その3  “芸術”って何?。
 
〜 無意味な“壁” 〜

 静岡県では毎年「しずおか春の芸術祭」というイベントが開催されている。平成11年に行われた「第2回シアター・オリンピック」を契機として、世界から“舞台芸術”作品を招聘して公演を行っているのだ。僕自身はこれまで何となく避けるようにして観なかった。それはほとんど本能的にで、自分でも何故かは分からなかったのだが、平成15年5月に地元新聞に掲載された「しずおか春の芸術祭」を紹介する記事を読んで理由が分かったような気がしたのだ。
 主旨は「舞台芸術を楽しむには基礎知識が必要。それは中学生など早い時期から身につけたい。」というもの。それ自体は納得できたのだが、しかしながら文章の後段で気になる表現があった。一部を無断(いけないかな?)で抜粋する。

 「原作を演出家がどう読み解き、俳優に演じさせているか―舞台を数多く観ることで、演出を楽しむ、それが舞台芸術の醍醐味なのである。舞台芸術は肩の凝らない演劇とは異なる。むしろ肩が凝る。緊張感が求められる。面白さだけを期待すると裏切られるかもしれない。
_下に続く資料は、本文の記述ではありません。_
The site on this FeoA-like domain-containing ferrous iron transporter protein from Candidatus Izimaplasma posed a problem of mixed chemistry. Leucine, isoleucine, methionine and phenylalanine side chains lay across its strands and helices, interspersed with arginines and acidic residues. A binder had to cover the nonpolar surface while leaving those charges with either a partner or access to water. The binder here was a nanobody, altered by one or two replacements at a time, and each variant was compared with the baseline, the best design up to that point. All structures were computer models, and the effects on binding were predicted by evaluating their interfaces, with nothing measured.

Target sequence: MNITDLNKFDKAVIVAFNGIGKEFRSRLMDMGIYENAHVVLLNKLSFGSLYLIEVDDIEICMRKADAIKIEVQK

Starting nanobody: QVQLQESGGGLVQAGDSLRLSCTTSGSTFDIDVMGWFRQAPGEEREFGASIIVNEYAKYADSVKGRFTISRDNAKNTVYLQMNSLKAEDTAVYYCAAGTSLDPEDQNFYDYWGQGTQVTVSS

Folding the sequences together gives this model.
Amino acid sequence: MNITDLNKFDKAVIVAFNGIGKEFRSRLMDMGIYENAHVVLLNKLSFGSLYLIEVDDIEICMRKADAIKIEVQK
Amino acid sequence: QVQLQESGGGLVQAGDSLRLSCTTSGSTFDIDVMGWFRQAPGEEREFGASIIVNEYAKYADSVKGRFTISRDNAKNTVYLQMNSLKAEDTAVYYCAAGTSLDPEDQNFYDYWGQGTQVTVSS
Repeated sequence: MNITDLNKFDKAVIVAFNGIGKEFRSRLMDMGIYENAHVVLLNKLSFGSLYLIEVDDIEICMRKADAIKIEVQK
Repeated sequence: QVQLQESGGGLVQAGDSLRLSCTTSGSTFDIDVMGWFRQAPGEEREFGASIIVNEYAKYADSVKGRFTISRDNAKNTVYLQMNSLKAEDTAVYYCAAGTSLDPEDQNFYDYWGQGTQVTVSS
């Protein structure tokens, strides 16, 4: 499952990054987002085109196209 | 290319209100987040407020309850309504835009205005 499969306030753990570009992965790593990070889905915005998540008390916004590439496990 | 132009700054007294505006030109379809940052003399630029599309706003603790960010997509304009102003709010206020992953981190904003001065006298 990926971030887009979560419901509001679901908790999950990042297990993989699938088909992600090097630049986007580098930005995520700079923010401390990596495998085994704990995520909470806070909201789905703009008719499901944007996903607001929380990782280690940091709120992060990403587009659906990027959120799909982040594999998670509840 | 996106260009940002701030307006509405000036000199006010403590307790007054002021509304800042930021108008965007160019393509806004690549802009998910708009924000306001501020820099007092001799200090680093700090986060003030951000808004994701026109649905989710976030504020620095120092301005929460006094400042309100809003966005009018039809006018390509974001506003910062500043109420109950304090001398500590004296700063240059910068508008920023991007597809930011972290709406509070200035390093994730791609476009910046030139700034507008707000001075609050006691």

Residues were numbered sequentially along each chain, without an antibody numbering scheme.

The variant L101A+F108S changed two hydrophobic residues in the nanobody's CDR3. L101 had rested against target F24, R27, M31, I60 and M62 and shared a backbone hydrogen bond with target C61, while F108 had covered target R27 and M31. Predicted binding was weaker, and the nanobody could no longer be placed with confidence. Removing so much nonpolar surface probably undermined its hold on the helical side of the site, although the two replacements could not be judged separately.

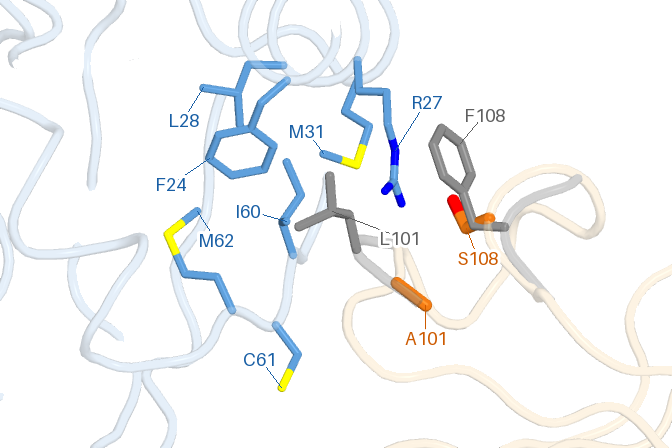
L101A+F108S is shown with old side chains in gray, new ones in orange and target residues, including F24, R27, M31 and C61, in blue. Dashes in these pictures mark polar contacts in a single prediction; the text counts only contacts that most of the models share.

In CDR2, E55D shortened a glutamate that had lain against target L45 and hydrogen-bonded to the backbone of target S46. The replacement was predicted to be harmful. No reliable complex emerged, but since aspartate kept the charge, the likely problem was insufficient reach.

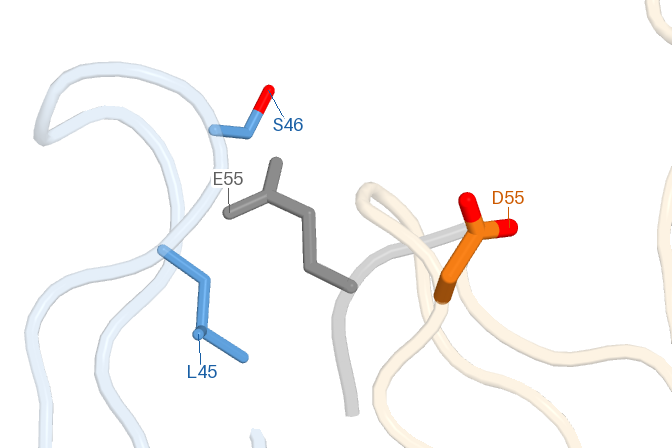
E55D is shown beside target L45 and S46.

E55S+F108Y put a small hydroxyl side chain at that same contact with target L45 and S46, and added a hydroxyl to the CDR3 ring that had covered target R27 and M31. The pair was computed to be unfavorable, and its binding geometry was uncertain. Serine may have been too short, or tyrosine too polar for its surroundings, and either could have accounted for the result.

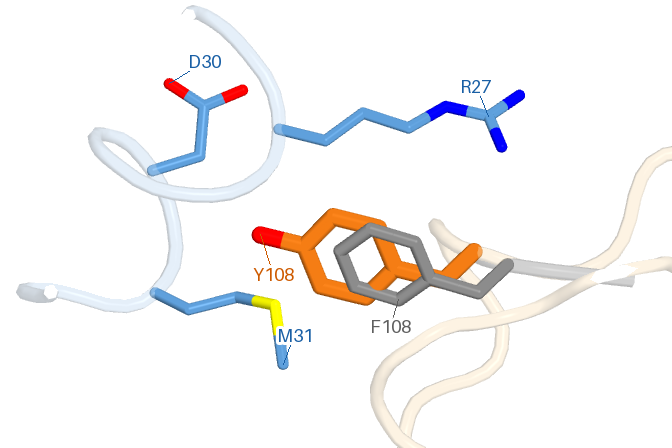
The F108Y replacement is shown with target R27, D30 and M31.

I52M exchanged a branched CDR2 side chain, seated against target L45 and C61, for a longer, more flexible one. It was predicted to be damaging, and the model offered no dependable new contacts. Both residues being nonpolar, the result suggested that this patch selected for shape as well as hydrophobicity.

だが、ほかの演劇にはない感動を得ることができる。」

 ふ〜ん、そうなんだ。古典落語とかは江戸時代の風俗を良く知ってると楽しさ倍増ということを聞いたことがあるが、舞台芸術もそうなんだね。でもそれが僕にとっては本能的に避ける理由だったんだろうな。知識がないと楽しめないことを嫌うのではない。この文章を書いた記者も、芸術祭を企画する県も、“演劇”よりも“舞台芸術”の方が上、高尚という意識が見え隠れするのが嫌なのだ。
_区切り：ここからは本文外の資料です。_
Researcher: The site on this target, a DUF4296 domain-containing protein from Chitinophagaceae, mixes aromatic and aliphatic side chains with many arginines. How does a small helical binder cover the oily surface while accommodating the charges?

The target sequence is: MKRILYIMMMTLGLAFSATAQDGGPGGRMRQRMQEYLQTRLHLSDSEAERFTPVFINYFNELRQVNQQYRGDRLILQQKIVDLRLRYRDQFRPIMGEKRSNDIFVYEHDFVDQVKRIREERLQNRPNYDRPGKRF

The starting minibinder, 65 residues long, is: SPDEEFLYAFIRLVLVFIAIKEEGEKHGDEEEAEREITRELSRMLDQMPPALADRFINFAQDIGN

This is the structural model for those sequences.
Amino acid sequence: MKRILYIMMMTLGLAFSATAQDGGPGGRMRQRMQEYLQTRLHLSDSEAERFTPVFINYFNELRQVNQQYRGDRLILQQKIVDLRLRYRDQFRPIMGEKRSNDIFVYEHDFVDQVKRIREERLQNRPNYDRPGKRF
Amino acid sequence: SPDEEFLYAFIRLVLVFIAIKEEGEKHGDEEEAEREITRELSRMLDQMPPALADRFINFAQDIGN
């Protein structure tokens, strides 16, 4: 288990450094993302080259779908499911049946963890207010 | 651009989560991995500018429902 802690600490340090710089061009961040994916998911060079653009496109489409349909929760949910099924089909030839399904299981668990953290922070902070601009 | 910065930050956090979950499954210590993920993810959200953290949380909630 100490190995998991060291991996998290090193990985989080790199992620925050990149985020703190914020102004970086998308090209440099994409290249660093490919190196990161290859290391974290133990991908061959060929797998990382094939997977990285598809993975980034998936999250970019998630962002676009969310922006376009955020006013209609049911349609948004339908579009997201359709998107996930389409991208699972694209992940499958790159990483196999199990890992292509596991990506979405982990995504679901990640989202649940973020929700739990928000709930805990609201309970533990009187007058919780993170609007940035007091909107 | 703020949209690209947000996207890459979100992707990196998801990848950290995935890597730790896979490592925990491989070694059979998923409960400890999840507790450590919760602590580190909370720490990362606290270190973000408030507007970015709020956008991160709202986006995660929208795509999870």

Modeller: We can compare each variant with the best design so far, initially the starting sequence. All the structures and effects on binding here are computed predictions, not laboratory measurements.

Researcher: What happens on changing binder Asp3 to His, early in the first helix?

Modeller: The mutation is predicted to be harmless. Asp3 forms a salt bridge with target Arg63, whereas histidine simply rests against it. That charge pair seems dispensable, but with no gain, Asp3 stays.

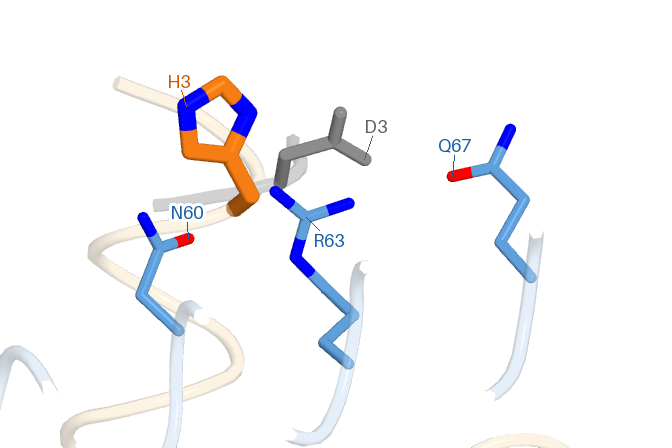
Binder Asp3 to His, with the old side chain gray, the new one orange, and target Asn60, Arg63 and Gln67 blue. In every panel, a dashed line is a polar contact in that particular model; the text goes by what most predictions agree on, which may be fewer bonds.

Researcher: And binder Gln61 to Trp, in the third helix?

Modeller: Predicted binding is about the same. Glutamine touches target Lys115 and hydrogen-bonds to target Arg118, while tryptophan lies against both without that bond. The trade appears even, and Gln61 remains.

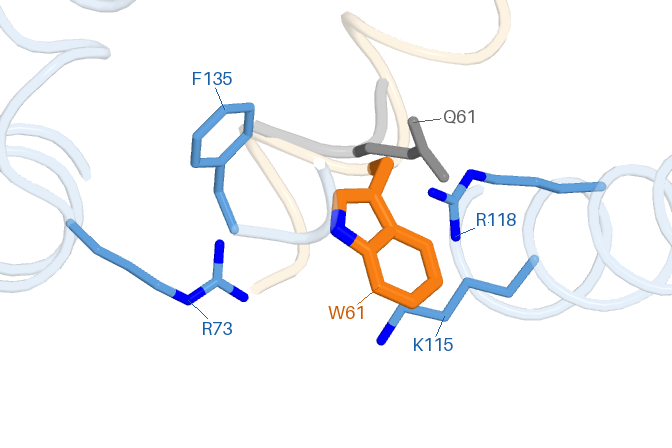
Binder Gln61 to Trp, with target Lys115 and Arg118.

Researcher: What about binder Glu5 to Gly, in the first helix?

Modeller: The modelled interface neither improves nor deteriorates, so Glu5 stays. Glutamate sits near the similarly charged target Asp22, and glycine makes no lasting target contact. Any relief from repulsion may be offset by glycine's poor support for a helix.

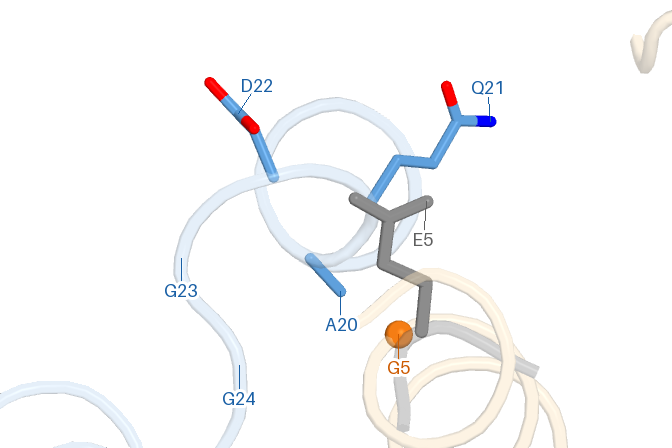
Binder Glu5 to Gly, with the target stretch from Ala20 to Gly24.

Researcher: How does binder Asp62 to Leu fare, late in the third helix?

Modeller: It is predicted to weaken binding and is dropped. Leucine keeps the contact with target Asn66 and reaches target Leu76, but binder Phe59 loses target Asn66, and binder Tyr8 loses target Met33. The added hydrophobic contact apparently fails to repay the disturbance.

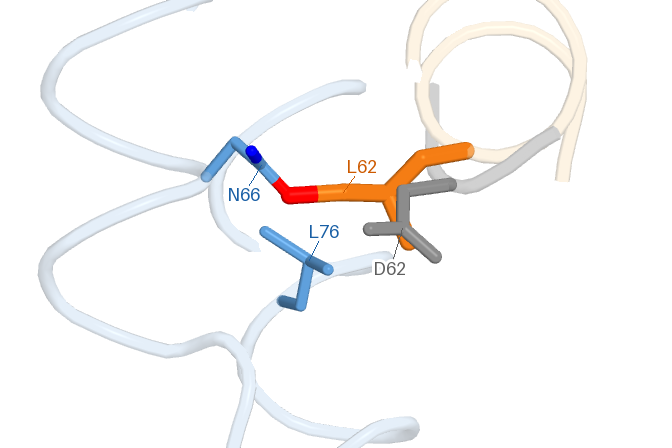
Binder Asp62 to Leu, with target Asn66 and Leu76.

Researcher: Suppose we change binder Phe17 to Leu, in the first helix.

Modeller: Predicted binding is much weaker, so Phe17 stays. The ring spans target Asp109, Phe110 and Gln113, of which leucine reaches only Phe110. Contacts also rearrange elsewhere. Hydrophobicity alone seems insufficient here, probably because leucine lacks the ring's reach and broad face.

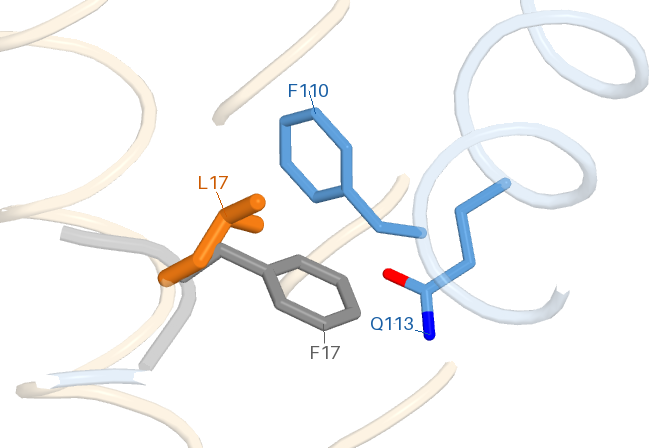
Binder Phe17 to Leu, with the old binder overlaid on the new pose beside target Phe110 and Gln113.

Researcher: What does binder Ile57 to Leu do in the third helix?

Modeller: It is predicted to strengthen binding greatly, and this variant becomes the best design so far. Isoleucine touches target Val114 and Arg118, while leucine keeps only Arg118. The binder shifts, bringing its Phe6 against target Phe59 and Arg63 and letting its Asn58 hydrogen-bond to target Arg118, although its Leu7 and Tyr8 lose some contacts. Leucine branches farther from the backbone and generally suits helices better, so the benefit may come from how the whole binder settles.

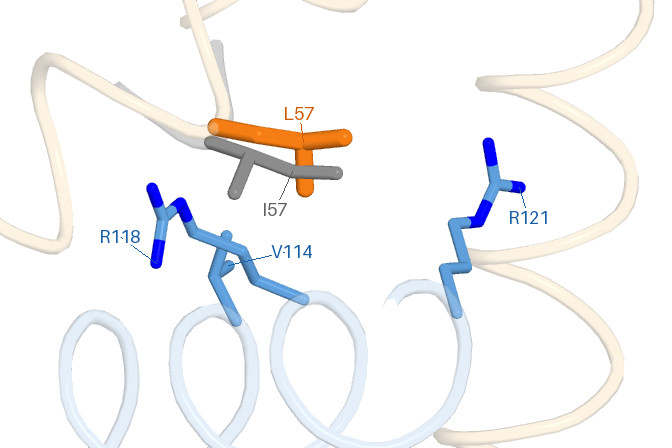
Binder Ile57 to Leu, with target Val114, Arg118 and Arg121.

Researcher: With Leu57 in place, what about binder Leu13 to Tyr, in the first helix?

 はっきり言ってしまおう。芝居は嗜好品なのだ。第2回のコラムでも同じようなことを書いたが、楽しみ方はお客さんそれぞれだろうけど、いずれにしても舞台を“楽しもう”として観にくる訳じゃない? だとしたらお客さんが楽しめなかった舞台は失敗作ということになる。例えどんな巨匠が演出して、有名な役者が演じたところでお客さんが楽しめなければその舞台は失敗なのだ。芝居を観に行くと、わざわざ小難しい表現をして“芸術”ぶった作品にあたってしまうことがある。観終わった後の第一声は間違いなく「あ〜分かんね〜。」となる。僕の場合はストーリーや表現方法が訳分からない時は、役者の台詞回しや動きに注目するので、役者さえ巧ければそこそこ満足はするのだけど、一般のお客さんはねぇ…。
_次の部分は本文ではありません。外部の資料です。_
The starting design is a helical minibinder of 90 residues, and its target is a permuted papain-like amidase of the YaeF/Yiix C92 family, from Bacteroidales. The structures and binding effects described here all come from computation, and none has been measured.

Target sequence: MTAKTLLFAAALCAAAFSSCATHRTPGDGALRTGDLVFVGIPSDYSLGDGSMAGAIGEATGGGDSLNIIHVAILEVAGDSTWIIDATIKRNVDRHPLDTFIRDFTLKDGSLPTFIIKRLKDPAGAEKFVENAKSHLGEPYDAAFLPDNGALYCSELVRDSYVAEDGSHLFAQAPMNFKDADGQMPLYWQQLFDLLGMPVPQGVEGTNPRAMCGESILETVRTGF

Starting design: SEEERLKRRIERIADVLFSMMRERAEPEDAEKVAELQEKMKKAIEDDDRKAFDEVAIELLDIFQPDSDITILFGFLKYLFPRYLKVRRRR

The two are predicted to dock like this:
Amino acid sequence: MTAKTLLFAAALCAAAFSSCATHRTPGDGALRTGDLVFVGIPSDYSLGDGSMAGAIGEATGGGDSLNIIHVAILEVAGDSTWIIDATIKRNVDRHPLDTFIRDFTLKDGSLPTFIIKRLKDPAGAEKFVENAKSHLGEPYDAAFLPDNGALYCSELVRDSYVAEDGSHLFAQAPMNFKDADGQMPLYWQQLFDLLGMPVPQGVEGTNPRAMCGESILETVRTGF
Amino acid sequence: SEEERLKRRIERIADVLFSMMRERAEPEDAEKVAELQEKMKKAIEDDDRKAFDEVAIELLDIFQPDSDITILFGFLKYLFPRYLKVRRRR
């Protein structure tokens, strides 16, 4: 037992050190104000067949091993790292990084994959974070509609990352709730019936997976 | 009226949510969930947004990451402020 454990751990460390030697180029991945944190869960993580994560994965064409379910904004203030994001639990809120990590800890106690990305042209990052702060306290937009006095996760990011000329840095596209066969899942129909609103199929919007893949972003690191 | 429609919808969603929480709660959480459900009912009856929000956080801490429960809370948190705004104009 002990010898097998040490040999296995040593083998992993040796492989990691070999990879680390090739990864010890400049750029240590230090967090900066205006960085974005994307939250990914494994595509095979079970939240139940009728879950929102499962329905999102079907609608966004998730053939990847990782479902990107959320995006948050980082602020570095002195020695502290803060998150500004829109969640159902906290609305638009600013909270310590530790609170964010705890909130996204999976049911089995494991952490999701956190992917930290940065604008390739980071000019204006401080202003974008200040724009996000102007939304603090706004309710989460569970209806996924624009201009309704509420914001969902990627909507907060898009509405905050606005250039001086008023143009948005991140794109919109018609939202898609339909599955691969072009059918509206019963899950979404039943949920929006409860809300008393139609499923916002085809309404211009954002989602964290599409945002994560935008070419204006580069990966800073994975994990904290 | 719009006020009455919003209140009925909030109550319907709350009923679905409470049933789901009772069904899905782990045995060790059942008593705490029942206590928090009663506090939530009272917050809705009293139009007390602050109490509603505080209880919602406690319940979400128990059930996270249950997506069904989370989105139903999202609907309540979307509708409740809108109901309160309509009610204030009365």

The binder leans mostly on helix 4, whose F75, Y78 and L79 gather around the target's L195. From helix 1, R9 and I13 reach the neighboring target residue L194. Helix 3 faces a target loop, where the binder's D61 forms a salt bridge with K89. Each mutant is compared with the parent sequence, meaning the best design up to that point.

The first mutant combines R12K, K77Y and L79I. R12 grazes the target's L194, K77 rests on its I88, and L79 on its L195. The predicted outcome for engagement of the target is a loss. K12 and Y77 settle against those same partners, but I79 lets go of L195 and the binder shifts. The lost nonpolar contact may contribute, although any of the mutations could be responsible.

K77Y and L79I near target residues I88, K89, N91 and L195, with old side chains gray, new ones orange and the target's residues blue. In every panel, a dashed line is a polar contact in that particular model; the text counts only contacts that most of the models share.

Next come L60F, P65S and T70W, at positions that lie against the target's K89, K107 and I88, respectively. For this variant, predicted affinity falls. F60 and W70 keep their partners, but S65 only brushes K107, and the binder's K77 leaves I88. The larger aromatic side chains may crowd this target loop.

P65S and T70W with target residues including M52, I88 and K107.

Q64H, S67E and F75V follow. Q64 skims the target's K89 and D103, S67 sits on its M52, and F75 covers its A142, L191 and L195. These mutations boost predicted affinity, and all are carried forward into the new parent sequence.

 いや別に、先の新聞記者が言うところの“舞台芸術”を全て否定する気はない。創造力豊かな演出家の下で、鍛え上げられた役者たちが、優れた舞台を創り上げる。その舞台に感動して涙することもある。でもその感動って“演劇”でも得ることができるんだよね。無論基礎知識が必要な舞台もありだと思うが、それを“舞台芸術”と称して高尚ぶるのはいかがなものか? 要はどっちも舞台上で演じる芝居でしょ? 何故そこに小難しい“壁”が必要なの?

 そこまで言っていいかは分からないけど、僕自身は
「第2回シアター・オリンピック」は決して成功したイベントだとは言えないと思っている。静岡で世界有数の芝居を観ることができる機会が増えた一方で、「演劇って難しいもの」というイメージを観る側に植えつけてしまった気がするのだ。上記の記事を書いた記者が言う“舞台芸術”と一緒に、肩が凝らない“演劇”も同じ規模で観る機会を作れば、もっともとお芝居を観ようとする人が増えただろうに。肩が凝らない“演劇”を何度か楽しんだ後に「よっしゃ、いっちょ観てみるか。」と“舞台芸術”と称する芝居を観る。いきなりじゃとっつきにくいもんね。まずは“舞台芸術”だとか“演劇”だとかの、くだらない壁を無くすこと。昔から「文化は知識層からではなく、庶民から生まれる。」って言うはない。芝居を観る“文化”をホントに県民に定着させたいならば、片手落ちの方法じゃいけないとおもうんだけどなぁ。